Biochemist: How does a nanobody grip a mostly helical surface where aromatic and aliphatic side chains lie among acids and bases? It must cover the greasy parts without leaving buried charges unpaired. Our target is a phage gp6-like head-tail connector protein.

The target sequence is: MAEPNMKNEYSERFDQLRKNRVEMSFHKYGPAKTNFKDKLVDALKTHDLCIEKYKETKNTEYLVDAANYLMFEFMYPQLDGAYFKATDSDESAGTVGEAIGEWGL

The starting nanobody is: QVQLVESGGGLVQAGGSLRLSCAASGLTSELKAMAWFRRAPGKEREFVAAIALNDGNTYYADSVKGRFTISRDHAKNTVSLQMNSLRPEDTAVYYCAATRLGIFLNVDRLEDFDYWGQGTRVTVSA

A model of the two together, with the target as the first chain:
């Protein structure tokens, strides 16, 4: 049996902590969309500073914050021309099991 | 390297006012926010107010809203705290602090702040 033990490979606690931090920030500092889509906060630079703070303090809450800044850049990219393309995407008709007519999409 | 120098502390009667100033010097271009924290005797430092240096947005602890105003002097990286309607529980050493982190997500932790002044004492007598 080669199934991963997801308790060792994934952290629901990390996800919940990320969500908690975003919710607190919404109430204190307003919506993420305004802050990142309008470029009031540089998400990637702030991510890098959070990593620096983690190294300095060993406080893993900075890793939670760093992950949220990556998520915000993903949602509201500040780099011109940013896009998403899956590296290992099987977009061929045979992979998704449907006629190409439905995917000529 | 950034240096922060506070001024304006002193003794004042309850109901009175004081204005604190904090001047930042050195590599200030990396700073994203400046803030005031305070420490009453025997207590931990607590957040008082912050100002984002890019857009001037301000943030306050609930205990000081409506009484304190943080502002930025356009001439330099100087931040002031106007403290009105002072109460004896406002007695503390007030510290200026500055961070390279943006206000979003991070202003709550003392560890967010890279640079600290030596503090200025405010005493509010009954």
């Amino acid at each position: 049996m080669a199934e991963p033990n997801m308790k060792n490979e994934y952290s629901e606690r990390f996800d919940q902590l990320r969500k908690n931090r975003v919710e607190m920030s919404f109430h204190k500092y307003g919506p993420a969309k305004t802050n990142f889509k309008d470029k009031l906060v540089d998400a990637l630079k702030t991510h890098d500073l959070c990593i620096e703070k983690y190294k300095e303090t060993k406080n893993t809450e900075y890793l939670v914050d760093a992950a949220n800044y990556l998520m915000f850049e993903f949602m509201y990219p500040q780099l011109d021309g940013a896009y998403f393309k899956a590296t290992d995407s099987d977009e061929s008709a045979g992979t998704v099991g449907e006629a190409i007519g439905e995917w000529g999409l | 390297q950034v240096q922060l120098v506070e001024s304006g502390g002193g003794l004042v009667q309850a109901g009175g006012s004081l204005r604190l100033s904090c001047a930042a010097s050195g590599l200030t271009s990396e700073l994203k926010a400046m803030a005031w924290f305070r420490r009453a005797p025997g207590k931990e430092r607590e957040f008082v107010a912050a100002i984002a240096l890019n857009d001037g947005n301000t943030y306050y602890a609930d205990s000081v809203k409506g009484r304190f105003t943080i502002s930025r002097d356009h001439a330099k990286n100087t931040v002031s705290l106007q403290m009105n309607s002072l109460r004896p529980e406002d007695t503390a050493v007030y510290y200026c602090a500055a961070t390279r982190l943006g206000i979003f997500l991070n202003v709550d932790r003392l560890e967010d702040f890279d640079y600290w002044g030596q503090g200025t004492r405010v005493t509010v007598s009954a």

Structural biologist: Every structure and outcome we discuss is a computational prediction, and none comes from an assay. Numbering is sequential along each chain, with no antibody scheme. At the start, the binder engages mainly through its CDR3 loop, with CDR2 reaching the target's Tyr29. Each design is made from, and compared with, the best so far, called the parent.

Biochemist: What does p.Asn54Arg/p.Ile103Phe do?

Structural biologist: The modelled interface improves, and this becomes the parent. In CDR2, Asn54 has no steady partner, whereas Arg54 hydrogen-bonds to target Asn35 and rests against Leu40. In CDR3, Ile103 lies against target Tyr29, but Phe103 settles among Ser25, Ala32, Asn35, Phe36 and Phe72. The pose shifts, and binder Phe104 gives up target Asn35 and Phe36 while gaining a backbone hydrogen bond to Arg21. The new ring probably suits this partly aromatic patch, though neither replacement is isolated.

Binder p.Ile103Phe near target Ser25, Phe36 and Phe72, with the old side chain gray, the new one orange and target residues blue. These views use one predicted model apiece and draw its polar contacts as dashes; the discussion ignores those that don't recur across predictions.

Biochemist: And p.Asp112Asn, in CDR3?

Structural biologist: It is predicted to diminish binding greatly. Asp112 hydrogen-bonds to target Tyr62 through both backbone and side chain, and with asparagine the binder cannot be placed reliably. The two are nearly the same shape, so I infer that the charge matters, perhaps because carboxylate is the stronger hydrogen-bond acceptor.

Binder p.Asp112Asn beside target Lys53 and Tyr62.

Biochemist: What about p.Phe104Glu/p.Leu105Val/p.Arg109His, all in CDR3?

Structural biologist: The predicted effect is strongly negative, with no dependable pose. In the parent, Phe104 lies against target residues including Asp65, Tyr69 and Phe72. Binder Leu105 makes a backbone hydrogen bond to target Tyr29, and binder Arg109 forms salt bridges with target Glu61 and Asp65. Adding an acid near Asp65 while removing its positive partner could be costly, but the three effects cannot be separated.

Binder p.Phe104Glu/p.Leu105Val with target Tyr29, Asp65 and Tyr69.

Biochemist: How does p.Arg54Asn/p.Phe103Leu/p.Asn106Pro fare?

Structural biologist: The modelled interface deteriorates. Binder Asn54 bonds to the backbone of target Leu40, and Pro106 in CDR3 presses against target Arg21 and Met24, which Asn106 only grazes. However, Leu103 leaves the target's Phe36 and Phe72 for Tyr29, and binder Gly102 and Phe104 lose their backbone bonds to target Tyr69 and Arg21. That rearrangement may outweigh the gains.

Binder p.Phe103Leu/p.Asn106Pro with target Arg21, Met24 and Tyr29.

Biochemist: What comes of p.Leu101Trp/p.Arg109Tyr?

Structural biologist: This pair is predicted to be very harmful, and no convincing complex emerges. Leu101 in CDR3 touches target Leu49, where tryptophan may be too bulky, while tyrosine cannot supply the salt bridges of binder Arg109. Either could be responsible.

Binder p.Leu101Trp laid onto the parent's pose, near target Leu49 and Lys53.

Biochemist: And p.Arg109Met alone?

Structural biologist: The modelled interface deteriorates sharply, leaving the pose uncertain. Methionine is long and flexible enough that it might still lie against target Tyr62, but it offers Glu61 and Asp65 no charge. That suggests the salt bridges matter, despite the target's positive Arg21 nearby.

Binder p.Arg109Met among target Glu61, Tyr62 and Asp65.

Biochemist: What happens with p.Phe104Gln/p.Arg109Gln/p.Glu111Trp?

..........

ACTIVITY: Pull out all lines from the entries above that include the word "partner".

SOLUTION:
Structural biologist: The modelled interface improves, and this becomes the parent. In CDR2, Asn54 has no steady partner, whereas Arg54 hydrogen-bonds to target Asn35 and rests against Leu40. In CDR3, Ile103 lies against target Tyr29, but Phe103 settles among Ser25, Ala32, Asn35, Phe36 and Phe72. The pose shifts, and binder Phe104 gives up target Asn35 and Phe36 while gaining a backbone hydrogen bond to Arg21. The new ring probably suits this partly aromatic patch, though neither replacement is isolated.
Structural biologist: The predicted effect is strongly negative, with no dependable pose. In the parent, Phe104 lies against target residues including Asp65, Tyr69 and Phe72. Binder Leu105 makes a backbone hydrogen bond to target Tyr29, and binder Arg109 forms salt bridges with target Glu61 and Asp65. Adding an acid near Asp65 while removing its positive partner could be costly, but the three effects cannot be separated.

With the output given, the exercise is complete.